[Records from a data collection]
********

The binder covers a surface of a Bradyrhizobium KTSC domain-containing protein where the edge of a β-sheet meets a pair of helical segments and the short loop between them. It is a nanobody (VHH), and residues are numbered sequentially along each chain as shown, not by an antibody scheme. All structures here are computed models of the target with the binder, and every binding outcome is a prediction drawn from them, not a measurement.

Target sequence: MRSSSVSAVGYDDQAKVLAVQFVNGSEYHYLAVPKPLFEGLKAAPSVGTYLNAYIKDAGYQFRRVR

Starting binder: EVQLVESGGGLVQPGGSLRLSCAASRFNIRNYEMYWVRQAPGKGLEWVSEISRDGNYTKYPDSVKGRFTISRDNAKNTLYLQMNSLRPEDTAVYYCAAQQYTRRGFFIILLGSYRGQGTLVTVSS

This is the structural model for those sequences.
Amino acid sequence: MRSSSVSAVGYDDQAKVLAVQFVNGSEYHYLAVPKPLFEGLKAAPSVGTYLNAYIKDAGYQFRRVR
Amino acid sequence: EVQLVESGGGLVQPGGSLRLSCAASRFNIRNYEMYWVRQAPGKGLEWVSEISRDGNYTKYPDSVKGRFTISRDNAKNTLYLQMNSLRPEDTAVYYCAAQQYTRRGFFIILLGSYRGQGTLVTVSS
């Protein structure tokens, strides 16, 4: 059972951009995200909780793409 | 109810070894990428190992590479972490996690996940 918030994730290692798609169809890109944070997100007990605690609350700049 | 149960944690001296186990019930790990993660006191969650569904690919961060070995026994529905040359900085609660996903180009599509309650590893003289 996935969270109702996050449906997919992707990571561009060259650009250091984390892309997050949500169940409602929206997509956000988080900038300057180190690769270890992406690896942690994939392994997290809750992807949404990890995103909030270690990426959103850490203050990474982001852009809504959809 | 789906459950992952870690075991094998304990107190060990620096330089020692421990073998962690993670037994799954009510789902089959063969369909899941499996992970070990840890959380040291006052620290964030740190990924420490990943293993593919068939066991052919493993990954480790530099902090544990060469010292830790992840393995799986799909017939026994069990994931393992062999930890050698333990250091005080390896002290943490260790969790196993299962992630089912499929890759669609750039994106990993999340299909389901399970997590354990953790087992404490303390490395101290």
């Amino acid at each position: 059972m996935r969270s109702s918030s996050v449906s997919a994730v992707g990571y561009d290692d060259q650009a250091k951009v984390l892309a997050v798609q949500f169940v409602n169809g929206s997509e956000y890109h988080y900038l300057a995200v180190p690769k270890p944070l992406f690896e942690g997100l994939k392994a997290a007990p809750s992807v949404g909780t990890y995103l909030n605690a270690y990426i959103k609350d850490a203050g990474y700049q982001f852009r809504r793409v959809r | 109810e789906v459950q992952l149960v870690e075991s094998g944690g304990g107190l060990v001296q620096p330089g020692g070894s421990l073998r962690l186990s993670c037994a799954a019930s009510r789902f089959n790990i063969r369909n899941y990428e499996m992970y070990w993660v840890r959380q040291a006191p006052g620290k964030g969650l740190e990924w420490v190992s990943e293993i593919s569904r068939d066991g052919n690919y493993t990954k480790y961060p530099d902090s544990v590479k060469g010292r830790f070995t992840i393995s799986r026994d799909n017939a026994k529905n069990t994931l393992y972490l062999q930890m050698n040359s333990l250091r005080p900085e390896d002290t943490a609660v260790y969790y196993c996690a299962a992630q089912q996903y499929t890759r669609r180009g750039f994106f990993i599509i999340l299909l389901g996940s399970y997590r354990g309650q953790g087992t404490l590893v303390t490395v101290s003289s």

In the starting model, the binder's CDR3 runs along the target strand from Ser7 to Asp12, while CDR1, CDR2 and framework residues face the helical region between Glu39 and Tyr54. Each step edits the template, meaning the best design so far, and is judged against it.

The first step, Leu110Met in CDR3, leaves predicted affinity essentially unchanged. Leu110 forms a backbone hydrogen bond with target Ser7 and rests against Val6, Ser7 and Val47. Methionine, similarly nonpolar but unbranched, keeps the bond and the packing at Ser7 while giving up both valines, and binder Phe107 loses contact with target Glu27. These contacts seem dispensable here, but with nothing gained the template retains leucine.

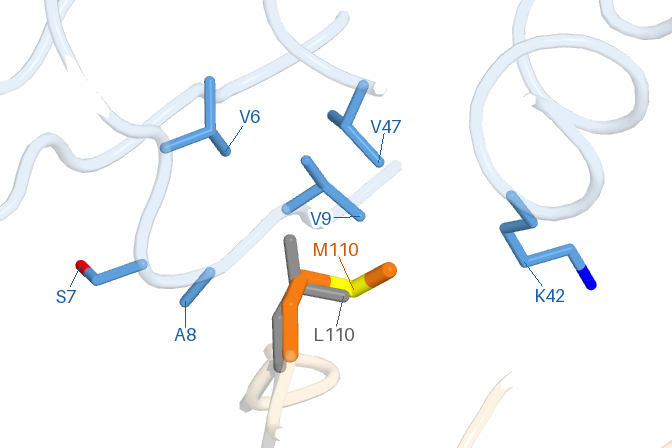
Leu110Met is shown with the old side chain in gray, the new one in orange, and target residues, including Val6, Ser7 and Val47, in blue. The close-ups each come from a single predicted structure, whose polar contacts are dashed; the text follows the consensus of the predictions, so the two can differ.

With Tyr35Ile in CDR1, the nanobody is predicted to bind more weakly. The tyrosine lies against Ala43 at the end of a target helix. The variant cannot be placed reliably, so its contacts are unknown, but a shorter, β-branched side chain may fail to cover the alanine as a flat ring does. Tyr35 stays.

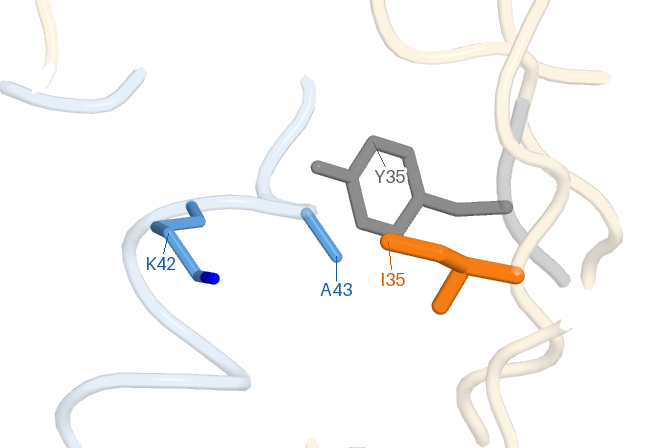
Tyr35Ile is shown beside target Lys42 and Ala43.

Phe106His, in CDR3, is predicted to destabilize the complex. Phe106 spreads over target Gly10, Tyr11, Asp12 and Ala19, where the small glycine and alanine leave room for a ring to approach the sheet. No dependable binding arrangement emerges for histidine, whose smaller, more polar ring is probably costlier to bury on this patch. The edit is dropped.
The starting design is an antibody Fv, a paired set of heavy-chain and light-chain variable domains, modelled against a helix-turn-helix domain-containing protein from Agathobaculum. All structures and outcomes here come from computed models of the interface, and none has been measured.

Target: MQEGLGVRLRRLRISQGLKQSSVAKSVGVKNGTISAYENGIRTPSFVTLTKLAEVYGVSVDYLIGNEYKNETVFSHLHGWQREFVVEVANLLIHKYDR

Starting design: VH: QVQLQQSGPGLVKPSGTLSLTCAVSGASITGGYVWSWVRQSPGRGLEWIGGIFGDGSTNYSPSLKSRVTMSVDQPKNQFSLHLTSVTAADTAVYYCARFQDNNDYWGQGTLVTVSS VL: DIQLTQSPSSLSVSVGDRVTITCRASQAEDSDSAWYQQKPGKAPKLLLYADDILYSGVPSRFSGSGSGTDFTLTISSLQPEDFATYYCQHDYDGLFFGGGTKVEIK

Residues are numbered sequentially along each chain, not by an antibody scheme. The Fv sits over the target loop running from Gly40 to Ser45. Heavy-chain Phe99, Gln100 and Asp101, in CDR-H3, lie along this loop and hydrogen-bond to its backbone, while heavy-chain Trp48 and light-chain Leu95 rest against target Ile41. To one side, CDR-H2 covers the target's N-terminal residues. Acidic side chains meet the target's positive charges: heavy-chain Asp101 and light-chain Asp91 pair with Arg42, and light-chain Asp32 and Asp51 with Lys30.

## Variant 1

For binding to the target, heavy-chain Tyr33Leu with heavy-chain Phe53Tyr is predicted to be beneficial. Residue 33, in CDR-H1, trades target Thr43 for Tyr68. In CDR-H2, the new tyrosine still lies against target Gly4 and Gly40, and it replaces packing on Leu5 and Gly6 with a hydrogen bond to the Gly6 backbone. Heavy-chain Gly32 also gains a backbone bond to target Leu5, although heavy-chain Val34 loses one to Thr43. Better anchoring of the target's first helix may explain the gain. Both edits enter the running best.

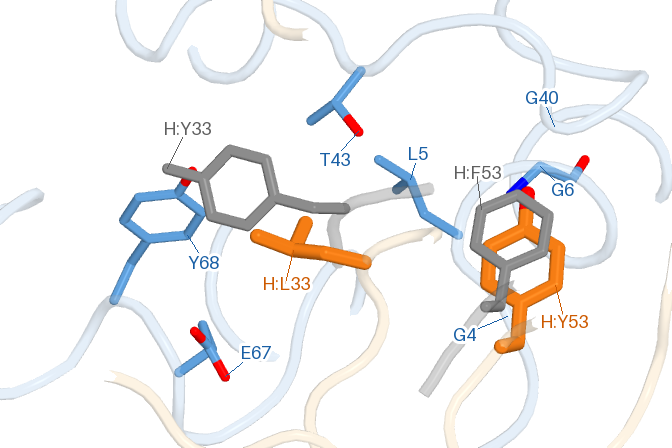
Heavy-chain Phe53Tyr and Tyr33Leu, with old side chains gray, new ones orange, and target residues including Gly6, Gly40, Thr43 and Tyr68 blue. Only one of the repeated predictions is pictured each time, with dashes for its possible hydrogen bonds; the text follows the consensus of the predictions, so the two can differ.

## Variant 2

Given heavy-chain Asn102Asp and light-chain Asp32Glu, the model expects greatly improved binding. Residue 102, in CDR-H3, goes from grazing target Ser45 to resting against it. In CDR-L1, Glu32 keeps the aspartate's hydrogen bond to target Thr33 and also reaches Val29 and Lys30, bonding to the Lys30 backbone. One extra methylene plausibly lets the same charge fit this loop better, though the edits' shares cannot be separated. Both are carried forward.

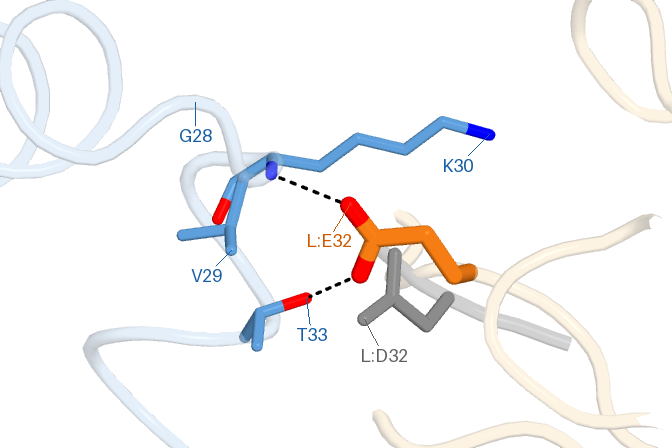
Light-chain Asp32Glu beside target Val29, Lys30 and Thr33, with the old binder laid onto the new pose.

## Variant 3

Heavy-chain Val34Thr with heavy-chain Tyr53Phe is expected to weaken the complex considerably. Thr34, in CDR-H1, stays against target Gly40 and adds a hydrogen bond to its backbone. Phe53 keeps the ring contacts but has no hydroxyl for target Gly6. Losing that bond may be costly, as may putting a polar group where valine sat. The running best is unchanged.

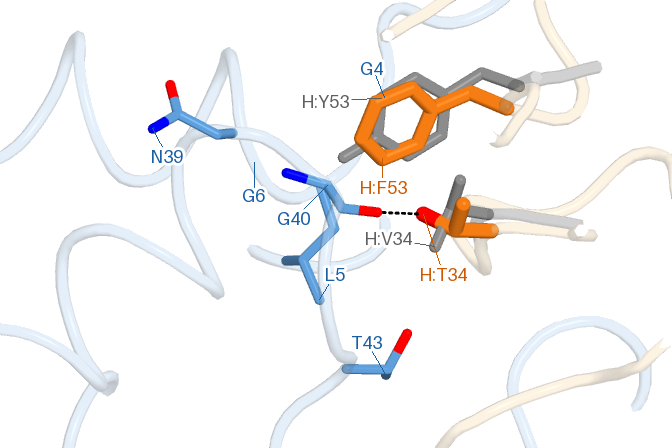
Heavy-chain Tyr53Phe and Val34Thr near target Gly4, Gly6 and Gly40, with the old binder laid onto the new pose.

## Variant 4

********

Task prompt:
Work out how many lines of the records contain the word "unchanged", and give only that number.

Result of this exercise:
2